裴皇后满眼希冀地看着谢见微。

谢见微慢慢冷静了下来,有些哭笑不得,斟酌着回答道:

“娘娘何不等太子回来,先亲自去确认看看再说呢。舍妹开学堂的事我也曾暗中帮忙,可没听她提起过有关殿下。”

她两次回谢府,母亲都没跟她说起过这件事,谢梨那里也没动静,可见谢夫人对这门亲事是反对的。

倒也不是看不上太子,而是这样过高的门第,从不是谢家想要女儿嫁的,说句不好听的,眼前这位便已经是先例了,时移世易,谁又能保证太子不是第二个皇帝呢。

谢见微这话说得委婉,裴皇后起初还没反应过来,她拿谢见微当自己人,说起来难免上头了。

冷静半晌才意识到过于唐突,有些逼婚的意思了。

也是裴皇后性情温良,不是那种蛮横的人,换成旁人才不会管你女儿愿不愿嫁。

裴皇后赶紧呷了两口茶,笑着说道:“是本宫心急了,的确,这样的大事还需从长计议才行。”

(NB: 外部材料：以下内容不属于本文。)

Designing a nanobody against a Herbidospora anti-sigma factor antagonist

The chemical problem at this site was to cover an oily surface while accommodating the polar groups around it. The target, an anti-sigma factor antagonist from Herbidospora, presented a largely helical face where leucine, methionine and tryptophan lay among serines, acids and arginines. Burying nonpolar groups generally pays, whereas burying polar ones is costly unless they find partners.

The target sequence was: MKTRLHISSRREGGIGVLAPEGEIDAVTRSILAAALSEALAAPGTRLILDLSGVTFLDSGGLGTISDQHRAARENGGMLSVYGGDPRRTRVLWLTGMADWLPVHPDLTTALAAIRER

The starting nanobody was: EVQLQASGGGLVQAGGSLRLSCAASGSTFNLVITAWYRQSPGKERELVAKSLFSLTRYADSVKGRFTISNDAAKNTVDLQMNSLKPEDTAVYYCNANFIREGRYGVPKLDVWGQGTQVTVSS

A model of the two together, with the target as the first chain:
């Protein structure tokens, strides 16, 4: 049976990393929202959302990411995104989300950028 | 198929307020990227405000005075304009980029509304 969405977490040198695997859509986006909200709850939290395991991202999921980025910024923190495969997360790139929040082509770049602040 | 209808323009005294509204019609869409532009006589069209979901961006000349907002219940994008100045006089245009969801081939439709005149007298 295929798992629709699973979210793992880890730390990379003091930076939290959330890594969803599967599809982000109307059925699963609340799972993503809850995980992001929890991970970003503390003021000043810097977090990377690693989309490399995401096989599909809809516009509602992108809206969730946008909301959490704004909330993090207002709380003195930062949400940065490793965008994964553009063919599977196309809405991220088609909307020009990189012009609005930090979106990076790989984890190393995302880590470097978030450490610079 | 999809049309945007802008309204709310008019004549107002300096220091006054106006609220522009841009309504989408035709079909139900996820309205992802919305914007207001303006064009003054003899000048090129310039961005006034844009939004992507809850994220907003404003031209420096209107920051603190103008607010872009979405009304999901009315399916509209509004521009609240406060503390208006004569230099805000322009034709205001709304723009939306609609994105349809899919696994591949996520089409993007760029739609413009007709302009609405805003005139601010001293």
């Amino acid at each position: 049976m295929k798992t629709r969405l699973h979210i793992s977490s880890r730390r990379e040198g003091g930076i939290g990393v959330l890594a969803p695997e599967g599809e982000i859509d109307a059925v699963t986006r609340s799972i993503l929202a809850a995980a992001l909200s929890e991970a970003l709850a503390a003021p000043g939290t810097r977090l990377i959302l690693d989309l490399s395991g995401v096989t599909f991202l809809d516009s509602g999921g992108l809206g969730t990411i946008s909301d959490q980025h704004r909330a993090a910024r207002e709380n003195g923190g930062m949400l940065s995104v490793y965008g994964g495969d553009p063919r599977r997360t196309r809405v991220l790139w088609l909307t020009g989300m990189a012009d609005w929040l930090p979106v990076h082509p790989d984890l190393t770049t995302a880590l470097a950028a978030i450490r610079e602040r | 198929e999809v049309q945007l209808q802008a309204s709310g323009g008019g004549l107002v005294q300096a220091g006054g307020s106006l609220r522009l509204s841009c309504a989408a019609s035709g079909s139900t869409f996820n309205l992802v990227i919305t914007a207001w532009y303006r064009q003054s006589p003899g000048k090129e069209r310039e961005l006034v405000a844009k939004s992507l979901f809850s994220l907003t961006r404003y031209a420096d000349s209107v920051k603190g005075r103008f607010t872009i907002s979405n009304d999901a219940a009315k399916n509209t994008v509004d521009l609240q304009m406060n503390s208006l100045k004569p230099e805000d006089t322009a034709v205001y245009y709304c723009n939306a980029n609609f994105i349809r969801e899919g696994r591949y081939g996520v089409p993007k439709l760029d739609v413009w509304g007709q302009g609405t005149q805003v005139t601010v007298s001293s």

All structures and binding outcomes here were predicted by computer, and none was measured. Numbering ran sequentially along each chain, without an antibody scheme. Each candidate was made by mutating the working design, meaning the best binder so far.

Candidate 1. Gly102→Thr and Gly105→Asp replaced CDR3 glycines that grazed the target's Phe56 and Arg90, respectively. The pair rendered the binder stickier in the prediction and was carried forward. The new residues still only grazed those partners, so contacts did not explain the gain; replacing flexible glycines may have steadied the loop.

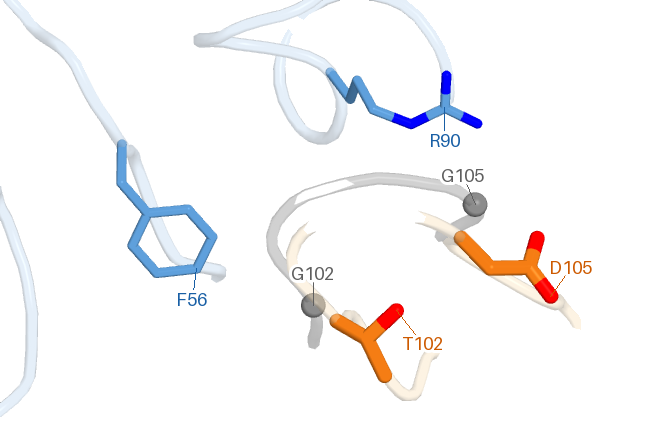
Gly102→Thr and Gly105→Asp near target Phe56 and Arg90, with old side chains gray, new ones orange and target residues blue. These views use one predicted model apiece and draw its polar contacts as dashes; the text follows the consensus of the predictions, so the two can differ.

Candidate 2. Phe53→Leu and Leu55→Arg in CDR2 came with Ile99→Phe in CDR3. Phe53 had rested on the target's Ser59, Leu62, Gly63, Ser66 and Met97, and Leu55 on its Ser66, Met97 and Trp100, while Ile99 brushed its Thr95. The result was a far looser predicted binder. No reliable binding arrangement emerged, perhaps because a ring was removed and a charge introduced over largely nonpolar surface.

二人很聊得来,再一抬头天色竟然都暗了,温姑姑来禀报,说今夜有其他妃嫔侍疾。

裴皇后便留了谢见微一道用晚膳。

裴皇后身子的确不好,这几日奔波受累,晚膳时一直咳个不停。

谢见微放下碗,主动说:“妾身前阵子也和娘娘一样,肺咳不止,府上的大夫给妾身开了一种药,只吃了几天就好了,正巧这几日复发,妾身把药带在了身边,现在去熬了汤给娘娘吧。”

“不必折腾你了,给下头的人去熬吧……”

“娘娘不知,这药弄起来麻烦,得以前熬过的才弄得好。妾身没事,本来也是要熬了给自己喝的。”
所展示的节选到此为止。